The Tragedy of the Common Lisp, or, Why Large Languages Explode (was: revive let blocks)

Benjamin Gruenbaum benjamingr at
Fri Jun 19 08:21:41 UTC 2015

I don't think anyone is "frightened" about removing these things. The TC
has a commitment not to "break the internet", by removing something like
`var` or `typeof` you're disabling *billions* of people who are using the
internet - it would very much literally "break the internet". Even if the
TC unanimously votes on removing 'var' - this is not something browser
vendors would do anyway.

This issue has been discussed on the list several times before and even the
modest attempt to fix `typeof null` failed when it was attempted. Here is
some discussion about it

The way forward is pretty much to avoid features like `with` for the most
part, understand older code but gradually write newer code. Any breaking
changes to the language require extensive research which will likely
conclude in not making the change (like `var`) anyway.

Note that strict mode already fixes a lot of things (quirkiness of
arguments, with, non-lexical scope, globals, etc). Classes have safe
defaults (non enumerability of properties), for... of loops typically do
the correct thing based on the new iteration protocol and so on.

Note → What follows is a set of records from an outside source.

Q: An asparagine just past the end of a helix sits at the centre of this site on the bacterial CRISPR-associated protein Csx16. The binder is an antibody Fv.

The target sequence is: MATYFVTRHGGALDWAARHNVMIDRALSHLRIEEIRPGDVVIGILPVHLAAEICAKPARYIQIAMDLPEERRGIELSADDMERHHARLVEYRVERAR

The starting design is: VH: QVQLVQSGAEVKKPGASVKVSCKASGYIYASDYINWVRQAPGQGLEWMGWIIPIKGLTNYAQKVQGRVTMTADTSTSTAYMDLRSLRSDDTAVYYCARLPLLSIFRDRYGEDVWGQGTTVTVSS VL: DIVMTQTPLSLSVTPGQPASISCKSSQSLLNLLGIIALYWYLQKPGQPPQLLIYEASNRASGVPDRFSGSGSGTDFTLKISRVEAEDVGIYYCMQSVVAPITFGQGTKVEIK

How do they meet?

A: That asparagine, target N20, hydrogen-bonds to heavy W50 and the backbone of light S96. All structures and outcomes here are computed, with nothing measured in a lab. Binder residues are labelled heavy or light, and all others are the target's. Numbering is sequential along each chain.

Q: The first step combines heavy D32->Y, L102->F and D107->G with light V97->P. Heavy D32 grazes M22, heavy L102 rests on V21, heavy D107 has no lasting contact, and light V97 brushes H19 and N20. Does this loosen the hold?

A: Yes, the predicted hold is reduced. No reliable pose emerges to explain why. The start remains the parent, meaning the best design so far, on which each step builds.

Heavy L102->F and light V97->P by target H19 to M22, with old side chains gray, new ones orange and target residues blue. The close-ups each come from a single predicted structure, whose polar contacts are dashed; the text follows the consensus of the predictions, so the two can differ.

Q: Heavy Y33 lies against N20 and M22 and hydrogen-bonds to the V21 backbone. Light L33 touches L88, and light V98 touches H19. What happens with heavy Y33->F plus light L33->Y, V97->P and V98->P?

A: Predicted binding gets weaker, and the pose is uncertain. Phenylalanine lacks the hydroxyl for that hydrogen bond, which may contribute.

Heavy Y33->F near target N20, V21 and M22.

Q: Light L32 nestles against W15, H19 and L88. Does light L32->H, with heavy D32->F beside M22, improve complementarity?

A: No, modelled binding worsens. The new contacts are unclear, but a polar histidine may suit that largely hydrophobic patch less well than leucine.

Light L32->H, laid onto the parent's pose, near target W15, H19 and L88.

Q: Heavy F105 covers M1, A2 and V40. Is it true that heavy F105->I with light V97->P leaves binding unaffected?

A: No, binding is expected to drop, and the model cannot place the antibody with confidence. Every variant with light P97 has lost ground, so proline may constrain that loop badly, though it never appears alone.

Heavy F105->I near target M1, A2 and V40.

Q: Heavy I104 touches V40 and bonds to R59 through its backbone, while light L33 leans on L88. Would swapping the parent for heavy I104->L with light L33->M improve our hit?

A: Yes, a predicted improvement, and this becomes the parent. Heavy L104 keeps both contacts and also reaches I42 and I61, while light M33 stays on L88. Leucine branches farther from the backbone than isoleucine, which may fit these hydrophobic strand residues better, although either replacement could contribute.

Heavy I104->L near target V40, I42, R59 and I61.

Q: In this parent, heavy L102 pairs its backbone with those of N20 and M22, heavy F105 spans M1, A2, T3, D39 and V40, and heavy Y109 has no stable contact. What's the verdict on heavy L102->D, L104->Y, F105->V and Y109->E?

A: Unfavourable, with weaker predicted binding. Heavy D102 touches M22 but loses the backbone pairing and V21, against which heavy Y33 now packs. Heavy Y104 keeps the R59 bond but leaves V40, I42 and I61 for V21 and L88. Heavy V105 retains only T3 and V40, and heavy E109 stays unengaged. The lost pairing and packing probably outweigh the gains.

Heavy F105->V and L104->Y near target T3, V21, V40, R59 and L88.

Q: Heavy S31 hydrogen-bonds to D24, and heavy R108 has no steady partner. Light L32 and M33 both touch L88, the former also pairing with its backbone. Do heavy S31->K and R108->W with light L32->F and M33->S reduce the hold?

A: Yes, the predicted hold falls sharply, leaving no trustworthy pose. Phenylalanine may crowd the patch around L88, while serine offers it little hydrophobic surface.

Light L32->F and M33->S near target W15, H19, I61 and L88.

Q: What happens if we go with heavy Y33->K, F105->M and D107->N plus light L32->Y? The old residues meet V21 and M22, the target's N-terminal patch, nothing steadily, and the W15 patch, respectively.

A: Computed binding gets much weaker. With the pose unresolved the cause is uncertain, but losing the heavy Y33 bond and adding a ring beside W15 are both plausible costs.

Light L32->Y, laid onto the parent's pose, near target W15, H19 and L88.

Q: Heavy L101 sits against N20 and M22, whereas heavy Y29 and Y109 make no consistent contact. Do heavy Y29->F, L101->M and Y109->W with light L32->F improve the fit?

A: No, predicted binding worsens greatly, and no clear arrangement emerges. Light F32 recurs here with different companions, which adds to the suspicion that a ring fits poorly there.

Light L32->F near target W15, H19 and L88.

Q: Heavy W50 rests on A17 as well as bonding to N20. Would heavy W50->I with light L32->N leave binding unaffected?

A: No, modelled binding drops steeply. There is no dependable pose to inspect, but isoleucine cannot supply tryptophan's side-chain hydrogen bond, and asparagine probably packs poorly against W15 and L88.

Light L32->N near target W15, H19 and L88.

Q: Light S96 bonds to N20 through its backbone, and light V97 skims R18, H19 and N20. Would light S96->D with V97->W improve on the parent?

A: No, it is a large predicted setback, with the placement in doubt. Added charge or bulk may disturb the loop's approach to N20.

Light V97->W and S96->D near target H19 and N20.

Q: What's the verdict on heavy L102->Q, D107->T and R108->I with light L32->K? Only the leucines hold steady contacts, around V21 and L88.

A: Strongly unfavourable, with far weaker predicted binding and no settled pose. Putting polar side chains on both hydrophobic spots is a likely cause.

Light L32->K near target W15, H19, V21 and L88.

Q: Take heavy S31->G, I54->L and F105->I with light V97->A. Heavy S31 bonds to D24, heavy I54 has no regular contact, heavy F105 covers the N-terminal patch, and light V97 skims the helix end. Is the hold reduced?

On Fri, Jun 19, 2015 at 11:06 AM, Alexander Jones <alex at> wrote:

> If people are unable to internalize the whole language, then surely we
> need a way to remove cruft and idiosyncracies in it, lest the language
> stagnate beyond repair.
> Removing var, typeof, exotic objects, function declarations, IsNaN, ==,
> enumerable properties, are just a few examples of things we should not be
> frightened to talk about.
> While I don't personally see a need for the proposed let syntax, I think
> that concerns about the language growing uncontrollably should be directed
> at its apparent lack of deprecation strategy, rather than shutting down
> discussion of new ideas that might help us write better programs.
> Just my 2p.
> On Thursday, June 18, 2015, Allen Wirfs-Brock <allen at>
> wrote:
>> On Jun 18, 2015, at 12:18 PM, Andreas Rossberg wrote:
>> On 18 June 2015 at 19:26, Benjamin Gruenbaum <benjamingr at>
>> wrote:
>>> This is a mailing list comprised of people who typically have a much
>>> better understanding of the language and its corners than most (even
>>> professional) developers have (and dare I say, are interested in or care
>>> about having). With ES6 the language already got a *lot* bigger and I'd
>>> argue that it's now harder to learn the whole. The tradeoffs were
>>> worthwhile but it's definitely an issue.
>> I dare say that at this point Allen probably is the only person in the
>> world who actually fully knows and understands the complete language. I
>> won't hesitate to admit that I don't. ;)
>> And I occasionally have to go and look up details.